Author has written 6 stories for Bleach, Final Fantasy: Tactics Advance, D.Gray-Man, Persona Series, Megami Tensei, and Yu-Gi-Oh! 5D's.
My penname comes from a Stephen King novel. If you've read it, you'll understand.
Gender: For those of you who are confused... I am FEMALE. Thank you.
Race: 100 percent bonna fide... martian. :P
From: Lunar Station 03
Welcome to my crack archive! This is where every idea that's popped into my head that I'm embarassed to admit to having thought up goes to make friends with my Mountain Dew and Pixie sticks. As such, updates can be a bit random, as sometimes my brain has this annoying compulsion to march right ahead of the plot, leaving me behind to try and string the pieces together.
I'm going to be completely honest here... between work and class, I have little inspiration for writing. To anyone waiting for an update, I apologise, I am still working on most of my stories periodically. Except for Issues of Custody. I can say with about 90 percent certantity, that it is abandoned... By the time I'd slogged through the end of the Aizen arc, I'd almost completely lost interest in Bleach as a whole, and Orihime specifically. Again, I apologize, but I'd rather focus my efforts on stories with characters that still interest me.
Because I think this theory should be shared with the world at large...
Uchiha Sasuke - the Barbie of the Naruto universe. (WARNING: MAY CONTAIN SPOILERS!)

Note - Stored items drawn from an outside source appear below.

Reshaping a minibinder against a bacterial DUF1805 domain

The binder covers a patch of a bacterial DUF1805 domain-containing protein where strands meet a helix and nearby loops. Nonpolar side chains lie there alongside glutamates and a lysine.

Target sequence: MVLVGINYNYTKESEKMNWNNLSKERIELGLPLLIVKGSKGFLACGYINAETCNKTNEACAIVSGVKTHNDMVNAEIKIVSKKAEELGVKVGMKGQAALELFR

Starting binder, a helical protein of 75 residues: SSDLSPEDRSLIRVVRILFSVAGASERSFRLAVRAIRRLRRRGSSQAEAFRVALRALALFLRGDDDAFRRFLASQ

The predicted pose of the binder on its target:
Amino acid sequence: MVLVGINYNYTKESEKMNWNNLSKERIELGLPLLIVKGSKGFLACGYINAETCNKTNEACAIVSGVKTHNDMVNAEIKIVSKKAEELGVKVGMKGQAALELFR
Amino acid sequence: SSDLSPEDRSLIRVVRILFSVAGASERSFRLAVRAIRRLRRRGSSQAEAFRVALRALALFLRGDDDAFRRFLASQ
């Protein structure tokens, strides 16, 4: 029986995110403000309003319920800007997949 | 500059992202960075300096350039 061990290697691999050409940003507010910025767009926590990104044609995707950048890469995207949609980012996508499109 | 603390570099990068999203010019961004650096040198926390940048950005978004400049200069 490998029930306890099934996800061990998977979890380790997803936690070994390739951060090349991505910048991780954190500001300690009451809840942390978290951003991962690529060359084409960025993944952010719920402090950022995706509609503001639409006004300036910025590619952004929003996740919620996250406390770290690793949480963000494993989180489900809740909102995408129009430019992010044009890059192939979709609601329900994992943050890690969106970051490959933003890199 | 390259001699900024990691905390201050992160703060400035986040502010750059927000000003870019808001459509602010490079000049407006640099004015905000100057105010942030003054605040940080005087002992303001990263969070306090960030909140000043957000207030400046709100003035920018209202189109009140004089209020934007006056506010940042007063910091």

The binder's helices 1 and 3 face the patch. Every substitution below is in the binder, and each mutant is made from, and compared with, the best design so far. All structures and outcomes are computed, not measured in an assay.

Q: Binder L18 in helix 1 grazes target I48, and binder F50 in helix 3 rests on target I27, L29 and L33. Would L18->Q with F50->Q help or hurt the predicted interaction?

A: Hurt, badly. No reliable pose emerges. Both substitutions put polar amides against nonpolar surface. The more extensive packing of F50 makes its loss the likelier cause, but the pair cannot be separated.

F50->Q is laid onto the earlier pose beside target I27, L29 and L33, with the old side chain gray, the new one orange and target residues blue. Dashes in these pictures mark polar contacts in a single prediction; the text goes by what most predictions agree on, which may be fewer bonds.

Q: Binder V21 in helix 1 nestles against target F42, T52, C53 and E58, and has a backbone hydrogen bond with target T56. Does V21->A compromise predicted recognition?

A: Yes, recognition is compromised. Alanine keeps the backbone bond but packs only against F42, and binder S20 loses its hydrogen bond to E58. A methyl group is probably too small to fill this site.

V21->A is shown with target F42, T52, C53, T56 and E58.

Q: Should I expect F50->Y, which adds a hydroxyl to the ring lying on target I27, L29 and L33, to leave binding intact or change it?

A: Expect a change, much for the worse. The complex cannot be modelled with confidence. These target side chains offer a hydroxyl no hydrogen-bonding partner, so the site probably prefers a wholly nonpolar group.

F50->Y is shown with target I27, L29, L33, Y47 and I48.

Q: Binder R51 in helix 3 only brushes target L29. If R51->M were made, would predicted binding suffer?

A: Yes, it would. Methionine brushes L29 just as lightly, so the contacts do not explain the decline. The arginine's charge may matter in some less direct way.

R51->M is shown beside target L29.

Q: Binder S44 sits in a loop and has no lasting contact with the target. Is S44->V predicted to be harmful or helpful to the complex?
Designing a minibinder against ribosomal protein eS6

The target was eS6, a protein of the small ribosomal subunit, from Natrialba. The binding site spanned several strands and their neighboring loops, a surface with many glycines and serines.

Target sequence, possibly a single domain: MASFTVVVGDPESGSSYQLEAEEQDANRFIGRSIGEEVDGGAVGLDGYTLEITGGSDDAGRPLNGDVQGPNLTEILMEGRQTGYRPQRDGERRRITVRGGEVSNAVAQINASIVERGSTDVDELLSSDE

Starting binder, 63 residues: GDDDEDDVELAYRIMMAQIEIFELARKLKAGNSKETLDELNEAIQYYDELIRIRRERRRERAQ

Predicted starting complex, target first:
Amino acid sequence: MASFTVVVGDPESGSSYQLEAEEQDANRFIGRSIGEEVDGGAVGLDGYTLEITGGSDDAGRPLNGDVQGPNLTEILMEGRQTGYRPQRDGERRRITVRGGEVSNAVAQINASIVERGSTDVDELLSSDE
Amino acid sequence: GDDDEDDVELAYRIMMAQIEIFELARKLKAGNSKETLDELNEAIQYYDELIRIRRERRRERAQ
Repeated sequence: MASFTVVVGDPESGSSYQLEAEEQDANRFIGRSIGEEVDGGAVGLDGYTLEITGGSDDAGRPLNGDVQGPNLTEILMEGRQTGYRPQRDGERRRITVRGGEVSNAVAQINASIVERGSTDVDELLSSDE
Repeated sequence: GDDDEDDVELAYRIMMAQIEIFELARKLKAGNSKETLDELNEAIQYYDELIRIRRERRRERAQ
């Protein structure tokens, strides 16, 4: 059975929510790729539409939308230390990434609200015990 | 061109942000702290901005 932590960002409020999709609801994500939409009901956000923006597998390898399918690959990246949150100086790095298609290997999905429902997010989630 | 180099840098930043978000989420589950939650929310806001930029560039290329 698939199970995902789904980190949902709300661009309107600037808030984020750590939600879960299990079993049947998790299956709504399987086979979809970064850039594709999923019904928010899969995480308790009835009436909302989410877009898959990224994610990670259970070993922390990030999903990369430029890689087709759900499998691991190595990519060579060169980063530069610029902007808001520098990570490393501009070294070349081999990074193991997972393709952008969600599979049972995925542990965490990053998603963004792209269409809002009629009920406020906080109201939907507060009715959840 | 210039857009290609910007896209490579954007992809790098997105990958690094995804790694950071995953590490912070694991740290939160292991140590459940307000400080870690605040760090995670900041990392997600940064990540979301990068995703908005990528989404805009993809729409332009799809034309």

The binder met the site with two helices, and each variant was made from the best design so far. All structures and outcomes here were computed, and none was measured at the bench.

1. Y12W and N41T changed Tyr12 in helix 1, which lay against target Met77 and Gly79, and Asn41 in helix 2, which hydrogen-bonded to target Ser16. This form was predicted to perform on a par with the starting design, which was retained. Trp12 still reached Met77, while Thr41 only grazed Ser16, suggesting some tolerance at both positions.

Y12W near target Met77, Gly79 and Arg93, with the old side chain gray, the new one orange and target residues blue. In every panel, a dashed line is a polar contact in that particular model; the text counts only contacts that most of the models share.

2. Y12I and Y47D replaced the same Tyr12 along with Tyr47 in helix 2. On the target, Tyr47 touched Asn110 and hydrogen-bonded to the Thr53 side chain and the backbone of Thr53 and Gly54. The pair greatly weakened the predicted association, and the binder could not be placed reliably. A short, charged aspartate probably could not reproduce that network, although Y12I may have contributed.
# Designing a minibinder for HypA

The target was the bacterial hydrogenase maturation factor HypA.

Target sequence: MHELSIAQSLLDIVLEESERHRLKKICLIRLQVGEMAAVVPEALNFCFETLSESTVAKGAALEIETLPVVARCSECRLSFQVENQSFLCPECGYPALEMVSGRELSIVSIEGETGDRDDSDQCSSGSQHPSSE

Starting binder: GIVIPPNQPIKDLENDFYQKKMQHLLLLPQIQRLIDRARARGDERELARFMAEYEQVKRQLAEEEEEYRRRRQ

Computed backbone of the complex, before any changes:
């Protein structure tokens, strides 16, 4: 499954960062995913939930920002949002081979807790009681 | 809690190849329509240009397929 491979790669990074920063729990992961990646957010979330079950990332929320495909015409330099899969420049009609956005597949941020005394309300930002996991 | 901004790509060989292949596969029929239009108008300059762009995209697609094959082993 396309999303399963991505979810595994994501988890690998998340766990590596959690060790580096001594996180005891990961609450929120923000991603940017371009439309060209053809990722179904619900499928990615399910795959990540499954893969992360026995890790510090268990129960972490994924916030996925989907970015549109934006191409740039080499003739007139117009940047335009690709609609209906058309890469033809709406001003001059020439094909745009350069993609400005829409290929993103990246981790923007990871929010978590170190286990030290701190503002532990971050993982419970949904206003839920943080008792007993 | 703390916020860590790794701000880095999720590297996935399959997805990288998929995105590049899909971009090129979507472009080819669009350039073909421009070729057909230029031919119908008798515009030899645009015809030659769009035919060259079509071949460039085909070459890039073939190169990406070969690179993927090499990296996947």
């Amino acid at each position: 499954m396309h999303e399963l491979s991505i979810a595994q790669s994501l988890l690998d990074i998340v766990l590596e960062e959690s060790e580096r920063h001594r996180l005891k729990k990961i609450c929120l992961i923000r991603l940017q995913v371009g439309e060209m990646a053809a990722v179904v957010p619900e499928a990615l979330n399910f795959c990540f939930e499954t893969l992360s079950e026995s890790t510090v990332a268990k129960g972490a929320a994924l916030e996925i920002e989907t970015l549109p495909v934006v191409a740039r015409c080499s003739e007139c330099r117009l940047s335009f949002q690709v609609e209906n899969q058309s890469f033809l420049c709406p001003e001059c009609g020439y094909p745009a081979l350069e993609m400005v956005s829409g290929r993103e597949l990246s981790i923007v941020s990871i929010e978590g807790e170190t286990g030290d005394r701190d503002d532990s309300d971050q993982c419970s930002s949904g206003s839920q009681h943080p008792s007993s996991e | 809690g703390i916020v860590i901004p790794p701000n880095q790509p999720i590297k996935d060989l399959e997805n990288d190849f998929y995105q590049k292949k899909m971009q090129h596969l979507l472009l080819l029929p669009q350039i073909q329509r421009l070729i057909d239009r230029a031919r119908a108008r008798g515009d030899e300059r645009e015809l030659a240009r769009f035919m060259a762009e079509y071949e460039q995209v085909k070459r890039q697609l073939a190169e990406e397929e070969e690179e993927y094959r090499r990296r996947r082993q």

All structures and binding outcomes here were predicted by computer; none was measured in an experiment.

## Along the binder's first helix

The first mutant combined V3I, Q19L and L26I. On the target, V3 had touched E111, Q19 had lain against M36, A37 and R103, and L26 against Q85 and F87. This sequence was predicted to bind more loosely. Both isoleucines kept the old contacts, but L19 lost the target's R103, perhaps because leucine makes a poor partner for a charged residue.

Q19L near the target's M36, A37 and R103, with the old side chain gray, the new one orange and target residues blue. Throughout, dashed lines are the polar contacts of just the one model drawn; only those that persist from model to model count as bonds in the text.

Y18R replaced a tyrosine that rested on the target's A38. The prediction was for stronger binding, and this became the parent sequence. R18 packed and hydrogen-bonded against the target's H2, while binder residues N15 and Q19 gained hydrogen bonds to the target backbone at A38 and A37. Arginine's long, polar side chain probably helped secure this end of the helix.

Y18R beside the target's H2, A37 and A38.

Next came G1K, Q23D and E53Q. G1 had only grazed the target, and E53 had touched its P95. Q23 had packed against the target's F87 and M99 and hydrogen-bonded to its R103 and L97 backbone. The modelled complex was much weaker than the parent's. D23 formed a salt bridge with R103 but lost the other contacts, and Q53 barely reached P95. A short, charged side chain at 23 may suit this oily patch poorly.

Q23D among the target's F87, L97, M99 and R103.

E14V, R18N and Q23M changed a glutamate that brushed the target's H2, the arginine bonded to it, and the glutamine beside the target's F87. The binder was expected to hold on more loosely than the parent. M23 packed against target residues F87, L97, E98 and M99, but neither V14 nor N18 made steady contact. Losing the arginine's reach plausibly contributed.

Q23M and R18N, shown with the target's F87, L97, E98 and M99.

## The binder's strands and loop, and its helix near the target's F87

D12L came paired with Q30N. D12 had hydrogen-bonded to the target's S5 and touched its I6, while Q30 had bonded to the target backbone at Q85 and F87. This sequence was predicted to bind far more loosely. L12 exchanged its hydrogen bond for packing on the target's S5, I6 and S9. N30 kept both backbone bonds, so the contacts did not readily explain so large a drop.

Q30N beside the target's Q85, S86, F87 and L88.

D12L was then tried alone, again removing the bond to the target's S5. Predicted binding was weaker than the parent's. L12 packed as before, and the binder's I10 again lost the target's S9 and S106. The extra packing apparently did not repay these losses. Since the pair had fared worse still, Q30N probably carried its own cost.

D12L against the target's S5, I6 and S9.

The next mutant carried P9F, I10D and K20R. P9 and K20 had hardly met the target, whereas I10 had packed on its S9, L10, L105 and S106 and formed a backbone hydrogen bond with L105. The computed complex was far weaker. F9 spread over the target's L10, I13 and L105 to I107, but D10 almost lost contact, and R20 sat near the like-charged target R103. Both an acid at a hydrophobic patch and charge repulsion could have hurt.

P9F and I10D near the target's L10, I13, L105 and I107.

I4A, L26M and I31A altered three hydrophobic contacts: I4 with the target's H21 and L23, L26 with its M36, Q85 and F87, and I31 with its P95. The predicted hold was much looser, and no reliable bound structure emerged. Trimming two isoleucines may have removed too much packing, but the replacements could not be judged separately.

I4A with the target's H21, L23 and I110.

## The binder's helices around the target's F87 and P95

I kid you not. Do you remember those plastic icons of your youth that could change professions with a simple wardrobe alteration? Good! Now, think to what has happened before Sasuke has faced down against every villan he's taken out since the time skip. He altered his outfit to dress like they did. He did it to Orochimaru, he did it to Itachi, heck, he's probably going to show up for his final, epic battle against Naruto wearing a full-body Kyuubi plushie outfit. Take that mental picture with you in your head for the rest of the day.
And before you ask, I have nothing against pre-timeskip Sasuke. I just find his 'grown up' version to have the depth of personality of a plastic spork.